[RECORDS FOR THIS TASK]:
>>>

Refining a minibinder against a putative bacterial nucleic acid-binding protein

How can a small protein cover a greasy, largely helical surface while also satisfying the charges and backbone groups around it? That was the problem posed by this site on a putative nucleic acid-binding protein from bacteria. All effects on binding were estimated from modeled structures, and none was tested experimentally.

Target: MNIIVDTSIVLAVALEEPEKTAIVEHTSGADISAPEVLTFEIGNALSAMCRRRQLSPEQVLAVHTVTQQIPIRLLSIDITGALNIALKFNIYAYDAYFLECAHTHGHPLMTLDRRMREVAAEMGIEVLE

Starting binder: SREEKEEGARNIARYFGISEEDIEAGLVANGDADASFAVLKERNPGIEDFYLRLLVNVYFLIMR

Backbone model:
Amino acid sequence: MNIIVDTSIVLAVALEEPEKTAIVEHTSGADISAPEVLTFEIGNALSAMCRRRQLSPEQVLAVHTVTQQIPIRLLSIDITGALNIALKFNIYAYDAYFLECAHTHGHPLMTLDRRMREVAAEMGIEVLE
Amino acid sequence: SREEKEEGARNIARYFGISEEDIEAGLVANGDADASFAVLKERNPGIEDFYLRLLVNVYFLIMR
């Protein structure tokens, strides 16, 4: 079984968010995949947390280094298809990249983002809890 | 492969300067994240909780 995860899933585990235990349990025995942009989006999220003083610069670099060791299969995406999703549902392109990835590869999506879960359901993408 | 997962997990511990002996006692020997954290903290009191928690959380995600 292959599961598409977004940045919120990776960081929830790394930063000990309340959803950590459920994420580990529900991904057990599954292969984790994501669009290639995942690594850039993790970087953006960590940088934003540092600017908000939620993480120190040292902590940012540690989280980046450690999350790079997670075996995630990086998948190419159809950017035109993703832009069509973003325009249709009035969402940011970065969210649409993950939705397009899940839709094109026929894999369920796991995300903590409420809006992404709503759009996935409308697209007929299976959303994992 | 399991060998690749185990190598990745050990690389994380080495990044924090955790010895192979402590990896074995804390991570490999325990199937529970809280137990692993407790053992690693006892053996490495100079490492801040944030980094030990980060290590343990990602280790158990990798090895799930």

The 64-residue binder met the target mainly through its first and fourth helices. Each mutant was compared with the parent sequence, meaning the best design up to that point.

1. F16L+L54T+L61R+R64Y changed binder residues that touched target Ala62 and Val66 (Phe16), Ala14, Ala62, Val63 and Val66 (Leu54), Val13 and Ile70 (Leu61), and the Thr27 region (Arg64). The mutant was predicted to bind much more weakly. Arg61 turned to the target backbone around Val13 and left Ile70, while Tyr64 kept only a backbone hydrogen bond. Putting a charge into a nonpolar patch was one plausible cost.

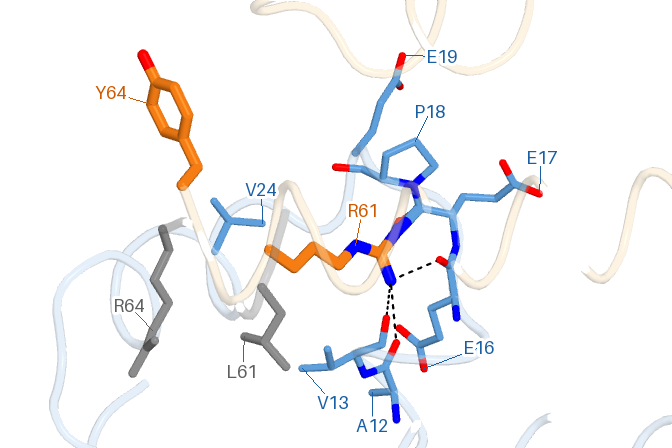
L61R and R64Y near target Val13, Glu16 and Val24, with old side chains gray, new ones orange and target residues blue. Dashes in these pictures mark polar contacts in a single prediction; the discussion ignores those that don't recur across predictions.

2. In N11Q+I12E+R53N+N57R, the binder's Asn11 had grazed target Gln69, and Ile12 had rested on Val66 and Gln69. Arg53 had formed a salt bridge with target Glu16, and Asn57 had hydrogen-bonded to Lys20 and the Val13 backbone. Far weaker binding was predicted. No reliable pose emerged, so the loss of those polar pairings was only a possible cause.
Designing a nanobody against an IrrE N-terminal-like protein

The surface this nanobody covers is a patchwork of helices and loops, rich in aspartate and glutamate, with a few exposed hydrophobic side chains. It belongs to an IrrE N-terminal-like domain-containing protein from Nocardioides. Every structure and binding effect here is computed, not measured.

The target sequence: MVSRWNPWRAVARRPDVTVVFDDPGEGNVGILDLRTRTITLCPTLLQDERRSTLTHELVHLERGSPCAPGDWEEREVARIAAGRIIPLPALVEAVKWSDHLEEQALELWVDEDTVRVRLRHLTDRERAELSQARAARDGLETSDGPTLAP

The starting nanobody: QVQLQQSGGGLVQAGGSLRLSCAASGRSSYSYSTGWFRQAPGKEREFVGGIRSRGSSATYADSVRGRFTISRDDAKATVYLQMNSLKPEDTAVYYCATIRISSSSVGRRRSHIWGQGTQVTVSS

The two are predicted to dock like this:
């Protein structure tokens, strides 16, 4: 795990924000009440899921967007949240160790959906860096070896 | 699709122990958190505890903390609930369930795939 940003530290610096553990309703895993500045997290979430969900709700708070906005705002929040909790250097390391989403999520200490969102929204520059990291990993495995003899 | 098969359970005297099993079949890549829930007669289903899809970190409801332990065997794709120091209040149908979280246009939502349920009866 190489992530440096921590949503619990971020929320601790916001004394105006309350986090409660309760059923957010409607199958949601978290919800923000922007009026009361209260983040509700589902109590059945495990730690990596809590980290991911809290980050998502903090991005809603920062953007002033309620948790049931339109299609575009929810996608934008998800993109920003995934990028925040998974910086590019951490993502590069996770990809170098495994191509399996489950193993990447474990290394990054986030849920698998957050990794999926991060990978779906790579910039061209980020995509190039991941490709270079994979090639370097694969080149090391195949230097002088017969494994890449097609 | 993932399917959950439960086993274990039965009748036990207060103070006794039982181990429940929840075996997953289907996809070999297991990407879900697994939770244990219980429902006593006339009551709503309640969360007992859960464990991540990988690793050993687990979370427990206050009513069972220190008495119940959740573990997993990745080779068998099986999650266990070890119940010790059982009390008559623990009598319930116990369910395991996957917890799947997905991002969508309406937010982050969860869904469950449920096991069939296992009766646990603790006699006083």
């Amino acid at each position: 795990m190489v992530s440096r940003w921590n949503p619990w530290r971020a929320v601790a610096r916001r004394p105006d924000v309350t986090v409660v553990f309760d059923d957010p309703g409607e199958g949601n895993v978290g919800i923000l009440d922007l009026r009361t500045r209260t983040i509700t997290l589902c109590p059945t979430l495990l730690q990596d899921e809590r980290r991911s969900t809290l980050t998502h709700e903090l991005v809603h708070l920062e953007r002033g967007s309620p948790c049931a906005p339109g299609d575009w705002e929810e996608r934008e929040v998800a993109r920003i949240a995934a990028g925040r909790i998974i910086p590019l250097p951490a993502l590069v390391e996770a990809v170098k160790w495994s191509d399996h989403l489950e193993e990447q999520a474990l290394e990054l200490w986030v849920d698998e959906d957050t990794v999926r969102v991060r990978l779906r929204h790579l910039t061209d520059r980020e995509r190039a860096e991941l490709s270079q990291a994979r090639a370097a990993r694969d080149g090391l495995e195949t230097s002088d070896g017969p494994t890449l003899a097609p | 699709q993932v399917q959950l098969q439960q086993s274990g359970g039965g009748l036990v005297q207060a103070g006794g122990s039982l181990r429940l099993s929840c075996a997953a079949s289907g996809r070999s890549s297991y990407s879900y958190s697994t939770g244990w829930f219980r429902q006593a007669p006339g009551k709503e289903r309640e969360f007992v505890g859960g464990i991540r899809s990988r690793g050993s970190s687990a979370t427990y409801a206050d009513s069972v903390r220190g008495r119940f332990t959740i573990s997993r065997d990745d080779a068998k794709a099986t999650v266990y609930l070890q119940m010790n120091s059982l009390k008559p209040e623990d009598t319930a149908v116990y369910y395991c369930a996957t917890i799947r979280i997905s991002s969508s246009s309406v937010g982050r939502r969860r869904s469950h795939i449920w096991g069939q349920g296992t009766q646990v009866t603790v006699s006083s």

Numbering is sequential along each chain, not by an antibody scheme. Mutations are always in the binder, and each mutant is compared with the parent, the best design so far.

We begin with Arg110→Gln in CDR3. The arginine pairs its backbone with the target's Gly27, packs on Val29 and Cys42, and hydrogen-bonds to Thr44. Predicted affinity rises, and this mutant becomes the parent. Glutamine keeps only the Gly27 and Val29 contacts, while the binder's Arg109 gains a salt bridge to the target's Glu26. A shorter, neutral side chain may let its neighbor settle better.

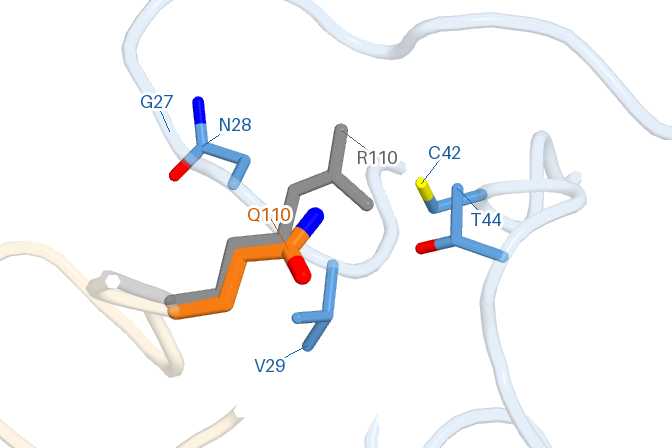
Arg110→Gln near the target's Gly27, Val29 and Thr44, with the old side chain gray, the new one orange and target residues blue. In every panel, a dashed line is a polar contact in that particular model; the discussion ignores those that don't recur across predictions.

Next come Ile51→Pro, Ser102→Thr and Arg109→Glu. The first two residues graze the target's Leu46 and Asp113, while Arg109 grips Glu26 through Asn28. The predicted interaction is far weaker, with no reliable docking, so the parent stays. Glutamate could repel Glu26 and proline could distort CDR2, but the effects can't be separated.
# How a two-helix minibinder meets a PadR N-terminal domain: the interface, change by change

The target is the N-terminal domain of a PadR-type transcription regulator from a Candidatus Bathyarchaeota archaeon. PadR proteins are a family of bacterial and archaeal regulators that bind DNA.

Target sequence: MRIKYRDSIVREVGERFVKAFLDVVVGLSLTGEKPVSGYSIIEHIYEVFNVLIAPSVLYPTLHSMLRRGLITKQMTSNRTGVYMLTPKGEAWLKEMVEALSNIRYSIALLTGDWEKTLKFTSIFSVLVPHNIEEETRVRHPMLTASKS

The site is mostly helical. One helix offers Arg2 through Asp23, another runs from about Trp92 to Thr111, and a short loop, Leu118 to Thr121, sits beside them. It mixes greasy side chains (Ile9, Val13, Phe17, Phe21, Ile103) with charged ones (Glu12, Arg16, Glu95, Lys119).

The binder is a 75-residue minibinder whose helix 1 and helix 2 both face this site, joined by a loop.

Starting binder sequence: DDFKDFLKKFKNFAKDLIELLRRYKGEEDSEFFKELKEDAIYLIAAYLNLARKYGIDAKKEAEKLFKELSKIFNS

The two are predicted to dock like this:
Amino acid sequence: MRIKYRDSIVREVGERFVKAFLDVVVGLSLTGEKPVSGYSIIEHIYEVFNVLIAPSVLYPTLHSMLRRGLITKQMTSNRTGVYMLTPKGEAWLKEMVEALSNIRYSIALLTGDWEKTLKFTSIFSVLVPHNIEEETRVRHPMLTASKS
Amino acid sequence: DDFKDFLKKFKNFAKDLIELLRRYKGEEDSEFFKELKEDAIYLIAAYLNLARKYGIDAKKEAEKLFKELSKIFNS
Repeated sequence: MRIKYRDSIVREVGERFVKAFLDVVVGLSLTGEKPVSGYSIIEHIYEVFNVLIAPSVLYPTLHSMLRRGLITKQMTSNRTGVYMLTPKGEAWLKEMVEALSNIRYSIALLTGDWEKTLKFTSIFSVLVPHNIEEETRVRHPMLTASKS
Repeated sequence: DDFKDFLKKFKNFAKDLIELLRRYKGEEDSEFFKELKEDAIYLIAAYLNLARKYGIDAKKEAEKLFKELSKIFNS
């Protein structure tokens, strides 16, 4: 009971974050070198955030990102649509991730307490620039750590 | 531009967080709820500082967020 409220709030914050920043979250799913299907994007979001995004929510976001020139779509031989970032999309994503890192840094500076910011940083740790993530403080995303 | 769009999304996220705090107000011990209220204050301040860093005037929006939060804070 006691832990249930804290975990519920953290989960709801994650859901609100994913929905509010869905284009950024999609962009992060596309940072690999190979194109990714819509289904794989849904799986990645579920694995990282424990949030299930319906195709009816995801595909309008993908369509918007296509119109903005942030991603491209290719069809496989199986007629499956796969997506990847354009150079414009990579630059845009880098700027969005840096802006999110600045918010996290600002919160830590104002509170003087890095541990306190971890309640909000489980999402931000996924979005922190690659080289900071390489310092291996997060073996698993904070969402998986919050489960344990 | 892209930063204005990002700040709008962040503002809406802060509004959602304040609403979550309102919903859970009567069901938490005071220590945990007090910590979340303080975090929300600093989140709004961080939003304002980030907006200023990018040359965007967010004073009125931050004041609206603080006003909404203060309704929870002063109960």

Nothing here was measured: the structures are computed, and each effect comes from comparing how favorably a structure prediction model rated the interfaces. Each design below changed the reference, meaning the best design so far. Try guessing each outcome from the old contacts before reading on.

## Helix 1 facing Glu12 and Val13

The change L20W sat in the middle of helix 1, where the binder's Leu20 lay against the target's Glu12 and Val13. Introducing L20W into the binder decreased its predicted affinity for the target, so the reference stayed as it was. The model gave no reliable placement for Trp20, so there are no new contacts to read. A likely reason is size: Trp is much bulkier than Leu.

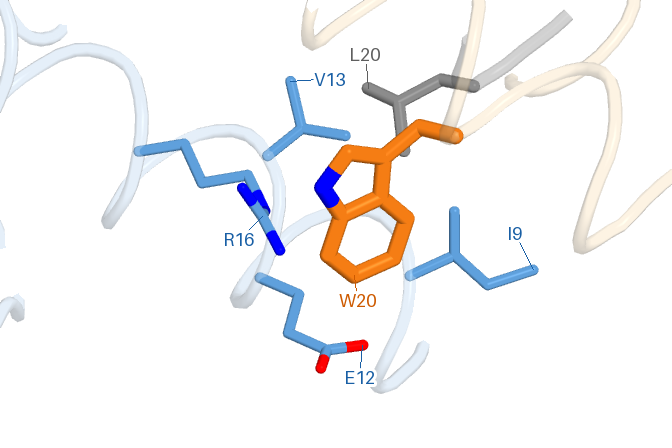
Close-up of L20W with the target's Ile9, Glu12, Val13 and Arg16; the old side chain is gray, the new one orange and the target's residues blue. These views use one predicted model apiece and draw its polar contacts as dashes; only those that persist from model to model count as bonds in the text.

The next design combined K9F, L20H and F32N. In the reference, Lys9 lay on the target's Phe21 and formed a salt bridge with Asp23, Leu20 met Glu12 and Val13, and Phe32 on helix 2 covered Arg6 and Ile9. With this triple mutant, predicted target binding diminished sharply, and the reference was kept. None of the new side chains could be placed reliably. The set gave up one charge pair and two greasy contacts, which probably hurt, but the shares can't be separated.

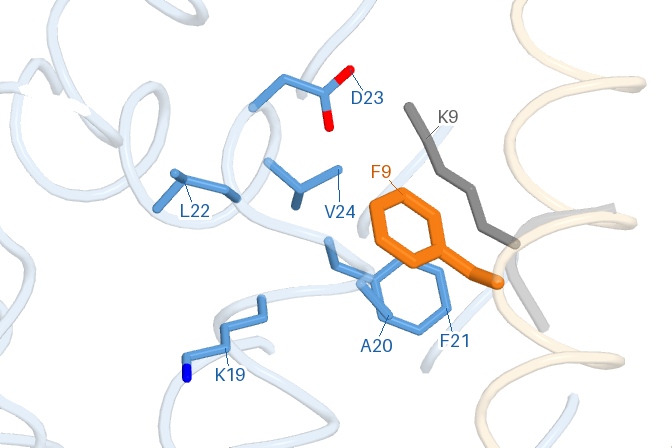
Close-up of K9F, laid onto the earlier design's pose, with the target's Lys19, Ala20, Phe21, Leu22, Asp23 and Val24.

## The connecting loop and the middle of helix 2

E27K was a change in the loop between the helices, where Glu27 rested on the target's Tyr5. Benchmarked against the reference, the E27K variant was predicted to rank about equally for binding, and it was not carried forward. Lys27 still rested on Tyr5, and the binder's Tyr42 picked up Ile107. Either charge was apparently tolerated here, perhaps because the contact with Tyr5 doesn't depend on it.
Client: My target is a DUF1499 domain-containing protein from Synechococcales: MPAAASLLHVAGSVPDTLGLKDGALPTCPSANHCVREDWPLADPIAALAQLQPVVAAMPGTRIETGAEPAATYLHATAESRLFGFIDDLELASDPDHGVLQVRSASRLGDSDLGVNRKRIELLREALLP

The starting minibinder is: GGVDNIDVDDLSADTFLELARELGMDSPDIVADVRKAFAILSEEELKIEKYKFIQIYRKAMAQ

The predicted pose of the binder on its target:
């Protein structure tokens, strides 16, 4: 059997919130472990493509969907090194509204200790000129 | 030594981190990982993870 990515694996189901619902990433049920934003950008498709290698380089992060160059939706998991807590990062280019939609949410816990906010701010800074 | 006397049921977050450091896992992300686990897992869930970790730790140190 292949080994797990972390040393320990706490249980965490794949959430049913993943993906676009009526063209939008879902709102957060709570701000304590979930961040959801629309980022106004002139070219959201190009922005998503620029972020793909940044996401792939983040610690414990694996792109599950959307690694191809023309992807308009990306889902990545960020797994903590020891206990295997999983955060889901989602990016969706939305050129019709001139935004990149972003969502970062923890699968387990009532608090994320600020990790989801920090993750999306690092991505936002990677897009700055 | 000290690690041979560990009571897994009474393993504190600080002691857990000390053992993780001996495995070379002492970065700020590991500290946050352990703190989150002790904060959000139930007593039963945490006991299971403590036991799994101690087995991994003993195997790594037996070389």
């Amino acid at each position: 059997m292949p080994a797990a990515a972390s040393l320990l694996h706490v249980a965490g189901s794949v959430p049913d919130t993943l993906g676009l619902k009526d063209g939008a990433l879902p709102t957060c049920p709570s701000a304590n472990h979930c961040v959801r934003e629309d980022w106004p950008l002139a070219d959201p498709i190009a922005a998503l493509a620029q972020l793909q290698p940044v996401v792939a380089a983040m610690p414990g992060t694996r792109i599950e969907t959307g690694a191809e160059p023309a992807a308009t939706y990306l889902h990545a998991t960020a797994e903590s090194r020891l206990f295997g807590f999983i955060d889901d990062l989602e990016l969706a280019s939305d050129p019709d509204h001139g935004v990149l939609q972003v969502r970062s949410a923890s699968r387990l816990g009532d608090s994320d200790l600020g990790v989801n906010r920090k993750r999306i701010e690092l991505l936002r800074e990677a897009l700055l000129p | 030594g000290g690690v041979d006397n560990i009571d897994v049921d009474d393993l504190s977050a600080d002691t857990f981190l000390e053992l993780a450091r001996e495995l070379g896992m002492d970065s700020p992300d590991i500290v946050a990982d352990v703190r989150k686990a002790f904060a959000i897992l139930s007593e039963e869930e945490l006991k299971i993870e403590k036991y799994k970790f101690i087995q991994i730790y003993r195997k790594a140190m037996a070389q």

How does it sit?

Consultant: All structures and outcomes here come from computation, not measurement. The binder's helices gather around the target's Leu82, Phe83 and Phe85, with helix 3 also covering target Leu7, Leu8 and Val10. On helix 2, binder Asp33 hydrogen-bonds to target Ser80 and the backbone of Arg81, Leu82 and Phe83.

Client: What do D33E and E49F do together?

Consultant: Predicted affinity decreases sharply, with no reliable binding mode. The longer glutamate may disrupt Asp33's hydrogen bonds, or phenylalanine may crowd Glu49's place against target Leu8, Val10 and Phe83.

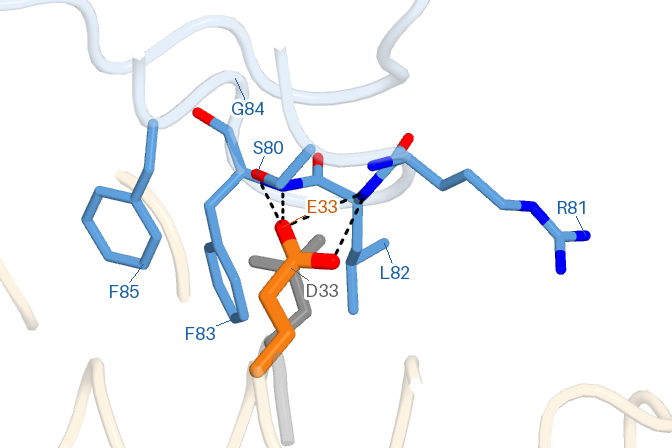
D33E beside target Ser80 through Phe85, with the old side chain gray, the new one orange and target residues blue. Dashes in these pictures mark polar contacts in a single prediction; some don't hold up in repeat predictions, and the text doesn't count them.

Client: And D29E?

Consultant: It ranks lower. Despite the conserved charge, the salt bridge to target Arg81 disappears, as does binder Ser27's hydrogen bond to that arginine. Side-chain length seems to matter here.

<<<

[TRY IT]:
Whenever the word "residues" appears in a line above, copy that line.

[RESULT OF THIS TASK]:
1. F16L+L54T+L61R+R64Y changed binder residues that touched target Ala62 and Val66 (Phe16), Ala14, Ala62, Val63 and Val66 (Leu54), Val13 and Ile70 (Leu61), and the Thr27 region (Arg64). The mutant was predicted to bind much more weakly. Arg61 turned to the target backbone around Val13 and left Ile70, while Tyr64 kept only a backbone hydrogen bond. Putting a charge into a nonpolar patch was one plausible cost.
L61R and R64Y near target Val13, Glu16 and Val24, with old side chains gray, new ones orange and target residues blue. Dashes in these pictures mark polar contacts in a single prediction; the discussion ignores those that don't recur across predictions.
Arg110→Gln near the target's Gly27, Val29 and Thr44, with the old side chain gray, the new one orange and target residues blue. In every panel, a dashed line is a polar contact in that particular model; the discussion ignores those that don't recur across predictions.
Next come Ile51→Pro, Ser102→Thr and Arg109→Glu. The first two residues graze the target's Leu46 and Asp113, while Arg109 grips Glu26 through Asn28. The predicted interaction is far weaker, with no reliable docking, so the parent stays. Glutamate could repel Glu26 and proline could distort CDR2, but the effects can't be separated.
Close-up of L20W with the target's Ile9, Glu12, Val13 and Arg16; the old side chain is gray, the new one orange and the target's residues blue. These views use one predicted model apiece and draw its polar contacts as dashes; only those that persist from model to model count as bonds in the text.
D33E beside target Ser80 through Phe85, with the old side chain gray, the new one orange and target residues blue. Dashes in these pictures mark polar contacts in a single prediction; some don't hold up in repeat predictions, and the text doesn't count them.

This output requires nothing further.